### What you are asked to do:
Look below for the line that has "F100E and G103L near". Set down the lines from there through the line that has "## 3. G32K and T52W", exactly as written.

### Data provided:
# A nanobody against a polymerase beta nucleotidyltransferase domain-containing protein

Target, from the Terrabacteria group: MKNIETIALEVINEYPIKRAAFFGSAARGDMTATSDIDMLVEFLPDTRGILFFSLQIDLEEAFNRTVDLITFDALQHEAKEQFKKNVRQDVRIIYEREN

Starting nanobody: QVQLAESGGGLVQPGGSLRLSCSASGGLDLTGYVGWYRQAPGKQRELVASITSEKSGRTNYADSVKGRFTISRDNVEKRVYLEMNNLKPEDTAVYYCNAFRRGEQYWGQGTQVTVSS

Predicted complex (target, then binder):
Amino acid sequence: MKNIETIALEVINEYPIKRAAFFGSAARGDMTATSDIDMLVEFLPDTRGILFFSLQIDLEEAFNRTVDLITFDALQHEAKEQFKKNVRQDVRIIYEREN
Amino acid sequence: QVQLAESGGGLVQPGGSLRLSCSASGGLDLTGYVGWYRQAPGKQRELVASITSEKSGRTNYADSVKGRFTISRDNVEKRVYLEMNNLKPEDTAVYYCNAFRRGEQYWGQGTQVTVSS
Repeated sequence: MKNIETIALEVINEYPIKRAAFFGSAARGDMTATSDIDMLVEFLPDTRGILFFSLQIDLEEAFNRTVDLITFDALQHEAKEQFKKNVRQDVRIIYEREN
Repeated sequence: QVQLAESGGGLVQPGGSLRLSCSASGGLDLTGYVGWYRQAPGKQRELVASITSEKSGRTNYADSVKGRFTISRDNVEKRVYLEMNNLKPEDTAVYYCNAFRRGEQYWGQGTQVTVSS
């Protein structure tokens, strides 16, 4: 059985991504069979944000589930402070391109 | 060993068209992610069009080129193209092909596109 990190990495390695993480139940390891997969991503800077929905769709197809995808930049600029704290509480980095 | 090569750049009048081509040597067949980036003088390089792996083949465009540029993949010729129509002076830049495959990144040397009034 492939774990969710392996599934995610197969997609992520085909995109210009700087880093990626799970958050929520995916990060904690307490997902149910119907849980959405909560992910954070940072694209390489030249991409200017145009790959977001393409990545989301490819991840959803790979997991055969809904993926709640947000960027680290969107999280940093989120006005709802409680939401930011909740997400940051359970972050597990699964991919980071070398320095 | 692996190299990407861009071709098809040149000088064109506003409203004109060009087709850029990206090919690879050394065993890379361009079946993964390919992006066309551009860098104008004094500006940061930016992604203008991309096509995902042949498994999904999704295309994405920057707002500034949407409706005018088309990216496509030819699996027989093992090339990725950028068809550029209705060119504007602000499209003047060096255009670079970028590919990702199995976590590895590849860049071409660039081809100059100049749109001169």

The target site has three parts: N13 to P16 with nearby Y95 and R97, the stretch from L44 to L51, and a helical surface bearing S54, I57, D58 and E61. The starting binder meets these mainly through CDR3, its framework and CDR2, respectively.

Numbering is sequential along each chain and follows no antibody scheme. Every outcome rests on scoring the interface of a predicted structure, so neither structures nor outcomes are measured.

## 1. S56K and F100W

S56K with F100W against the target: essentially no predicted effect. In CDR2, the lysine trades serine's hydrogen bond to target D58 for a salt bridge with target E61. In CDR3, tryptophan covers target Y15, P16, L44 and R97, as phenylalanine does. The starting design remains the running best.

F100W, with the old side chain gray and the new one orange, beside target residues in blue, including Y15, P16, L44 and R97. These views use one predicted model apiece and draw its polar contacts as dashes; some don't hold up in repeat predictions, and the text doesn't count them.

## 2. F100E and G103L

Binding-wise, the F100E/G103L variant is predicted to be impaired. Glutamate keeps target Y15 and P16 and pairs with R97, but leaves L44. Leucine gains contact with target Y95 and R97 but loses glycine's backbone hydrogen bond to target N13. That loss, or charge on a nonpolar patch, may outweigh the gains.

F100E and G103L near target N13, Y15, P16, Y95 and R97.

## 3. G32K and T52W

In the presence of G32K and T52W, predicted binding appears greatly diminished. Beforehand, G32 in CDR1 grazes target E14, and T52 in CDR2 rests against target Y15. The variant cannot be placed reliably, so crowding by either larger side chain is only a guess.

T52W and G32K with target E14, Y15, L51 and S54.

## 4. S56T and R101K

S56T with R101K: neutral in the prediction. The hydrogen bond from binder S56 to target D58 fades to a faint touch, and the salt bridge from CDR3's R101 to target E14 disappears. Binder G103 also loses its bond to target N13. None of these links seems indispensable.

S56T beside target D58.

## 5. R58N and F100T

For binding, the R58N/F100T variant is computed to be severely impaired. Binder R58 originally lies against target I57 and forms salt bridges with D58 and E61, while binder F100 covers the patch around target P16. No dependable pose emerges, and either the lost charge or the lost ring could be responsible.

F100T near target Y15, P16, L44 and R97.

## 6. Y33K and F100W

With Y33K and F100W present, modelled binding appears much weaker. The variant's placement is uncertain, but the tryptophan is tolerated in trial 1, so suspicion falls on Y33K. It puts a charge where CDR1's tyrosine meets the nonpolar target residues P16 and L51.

### Answer to the exercise:
F100E and G103L near target N13, Y15, P16, Y95 and R97.

## 3. G32K and T52W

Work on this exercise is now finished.